Alcohol modulates cytokine secretion and synthesis in human fetus: an in vivo and in vitro study

Abstract

It is well recognized that alcohol passes through the placenta and affects the fetal immune system. The underlying mechanism accounting for immune suppression is not clear. Cytokines are recognized as the principal mediators of a variety of immunologic and pathophysiologic events. The study was designed to examine whether alcohol use during pregnancy affects cytokine synthesis and secretion in the human fetus. Fetal (cord blood) and mother's blood were used for the study. Studies were conducted in vivo and in vitro. For the in vivo study, cytokine levels were measured in cord blood in mothers who drank moderate to heavy (chronic) amounts of alcohol during pregnancy. For the in vitro study, cord blood was obtained from mothers who were drug-free throughout pregnancy. Lymphocytes were isolated and stimulated with lipopolysaccharide (LPS; Escherichia coli, 26:B6). The capacity of lymphocytes to synthesize cytokines was examined in the presence of 20, 50, and 100 mM alcohol. Among the cytokines examined were the tumor necrosis factor (TNF alpha) and interleukins (IL-1 alpha and beta and IL-6).
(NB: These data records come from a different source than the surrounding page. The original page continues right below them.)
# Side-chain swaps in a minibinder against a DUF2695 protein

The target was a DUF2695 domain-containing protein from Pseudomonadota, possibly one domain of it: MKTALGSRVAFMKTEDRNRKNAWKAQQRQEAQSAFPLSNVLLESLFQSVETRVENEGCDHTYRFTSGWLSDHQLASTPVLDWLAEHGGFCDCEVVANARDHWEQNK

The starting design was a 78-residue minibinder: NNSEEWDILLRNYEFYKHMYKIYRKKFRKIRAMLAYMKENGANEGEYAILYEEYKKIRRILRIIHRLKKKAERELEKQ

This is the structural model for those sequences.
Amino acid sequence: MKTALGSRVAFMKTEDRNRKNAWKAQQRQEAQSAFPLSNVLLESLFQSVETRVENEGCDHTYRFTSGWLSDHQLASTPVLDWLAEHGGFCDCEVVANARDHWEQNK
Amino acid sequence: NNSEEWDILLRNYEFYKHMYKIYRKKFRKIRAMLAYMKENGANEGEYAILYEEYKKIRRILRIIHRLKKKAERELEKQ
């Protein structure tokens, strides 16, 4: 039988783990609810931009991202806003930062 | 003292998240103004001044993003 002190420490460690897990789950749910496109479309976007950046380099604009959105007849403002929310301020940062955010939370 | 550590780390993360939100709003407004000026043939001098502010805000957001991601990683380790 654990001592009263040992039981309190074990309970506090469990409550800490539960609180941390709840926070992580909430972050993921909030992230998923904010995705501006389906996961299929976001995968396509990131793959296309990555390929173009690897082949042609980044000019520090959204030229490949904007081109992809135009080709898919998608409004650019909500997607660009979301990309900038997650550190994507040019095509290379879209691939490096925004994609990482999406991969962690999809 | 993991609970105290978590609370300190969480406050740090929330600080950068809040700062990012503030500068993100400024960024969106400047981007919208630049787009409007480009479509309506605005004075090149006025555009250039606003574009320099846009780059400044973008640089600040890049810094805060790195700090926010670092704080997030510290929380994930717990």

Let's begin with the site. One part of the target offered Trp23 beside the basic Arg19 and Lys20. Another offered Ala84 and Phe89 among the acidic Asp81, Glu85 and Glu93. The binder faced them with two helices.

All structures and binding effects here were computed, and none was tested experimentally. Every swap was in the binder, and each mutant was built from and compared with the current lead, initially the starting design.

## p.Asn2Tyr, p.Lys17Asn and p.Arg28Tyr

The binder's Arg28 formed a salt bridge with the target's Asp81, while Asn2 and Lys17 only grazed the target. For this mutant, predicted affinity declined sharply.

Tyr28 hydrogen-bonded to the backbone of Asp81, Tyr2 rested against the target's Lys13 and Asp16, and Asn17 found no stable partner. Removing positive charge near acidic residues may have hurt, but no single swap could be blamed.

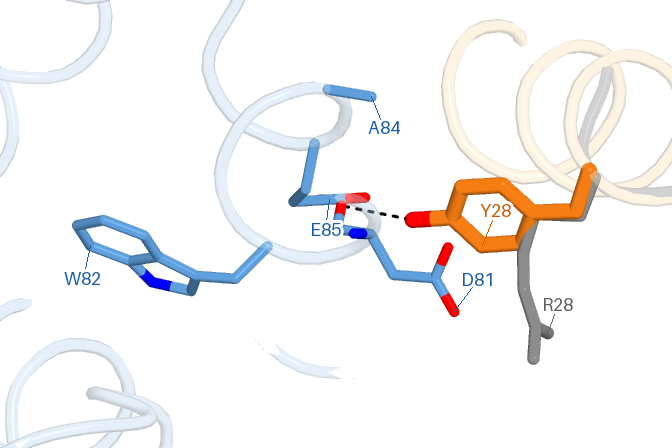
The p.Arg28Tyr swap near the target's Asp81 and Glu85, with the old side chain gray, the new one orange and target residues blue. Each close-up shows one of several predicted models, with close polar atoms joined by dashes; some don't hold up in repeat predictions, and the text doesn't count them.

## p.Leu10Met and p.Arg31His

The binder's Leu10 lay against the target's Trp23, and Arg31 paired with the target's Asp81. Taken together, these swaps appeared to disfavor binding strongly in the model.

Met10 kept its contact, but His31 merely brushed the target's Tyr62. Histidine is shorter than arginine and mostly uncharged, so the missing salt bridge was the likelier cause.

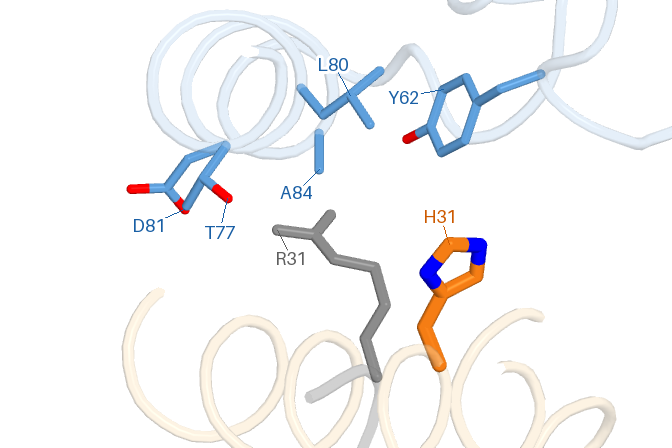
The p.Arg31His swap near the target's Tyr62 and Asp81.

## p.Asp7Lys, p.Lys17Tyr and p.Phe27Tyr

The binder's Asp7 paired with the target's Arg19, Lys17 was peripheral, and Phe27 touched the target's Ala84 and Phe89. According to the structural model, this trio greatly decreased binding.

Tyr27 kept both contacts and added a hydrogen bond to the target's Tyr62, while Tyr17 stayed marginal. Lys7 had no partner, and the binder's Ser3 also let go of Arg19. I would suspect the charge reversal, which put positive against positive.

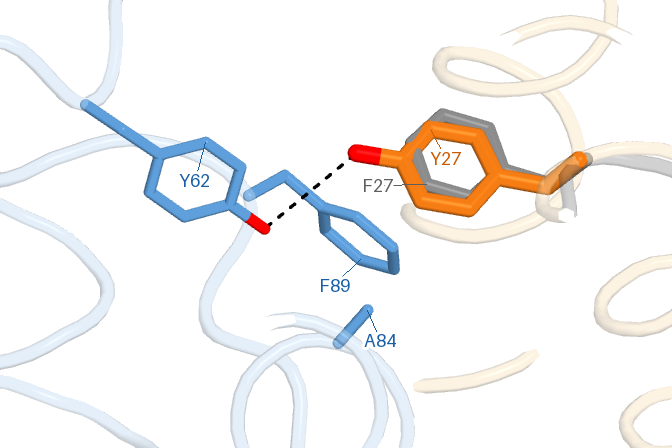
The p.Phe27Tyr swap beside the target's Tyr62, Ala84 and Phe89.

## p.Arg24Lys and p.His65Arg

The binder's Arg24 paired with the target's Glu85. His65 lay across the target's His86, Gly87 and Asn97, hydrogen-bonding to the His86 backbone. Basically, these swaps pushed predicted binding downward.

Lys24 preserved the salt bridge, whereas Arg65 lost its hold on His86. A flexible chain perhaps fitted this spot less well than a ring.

The selection of cytokines was based on their presumptive role in the pathophysiology of alcoholism. Cytokines were measured by using a specific immunoassay. When data obtained from moderate alcohol users were compared with those obtained from nonusers, no significant differences were observed in any of the cytokines examined (p>0.05). In chronic alcohol users, levels for all cytokines increased significantly (p<0.001) in both the fetus and the mother. Among the cytokines, IL-1beta, IL-6, and TNFalpha were the predominant cytokines affected by chronic use of alcohol during pregnancy. The order of stimulation was IL-6, IL-1 beta, TNFalpha, and IL-1 alpha in descending order. In the in vitro study, alcohol blunted LPS stimulation of cytokines, and the alcohol-induced decrease in cytokine synthesis was proportional to the level of alcohol in the media, suggesting a direct effect of alcohol on cytokine synthesis. In general, the blunting effect of alcohol on LPS stimulation was more prominent in the fetus compared with that in mother. We conclude that chronic alcohol use during pregnancy stimulated the fetal cytokine synthesis and secretion, and IL-1beta, IL-6, and TNF alpha were the predominant cytokines affected by alcohol. The in vitro data suggest a direct effect of alcohol on cytokine synthesis.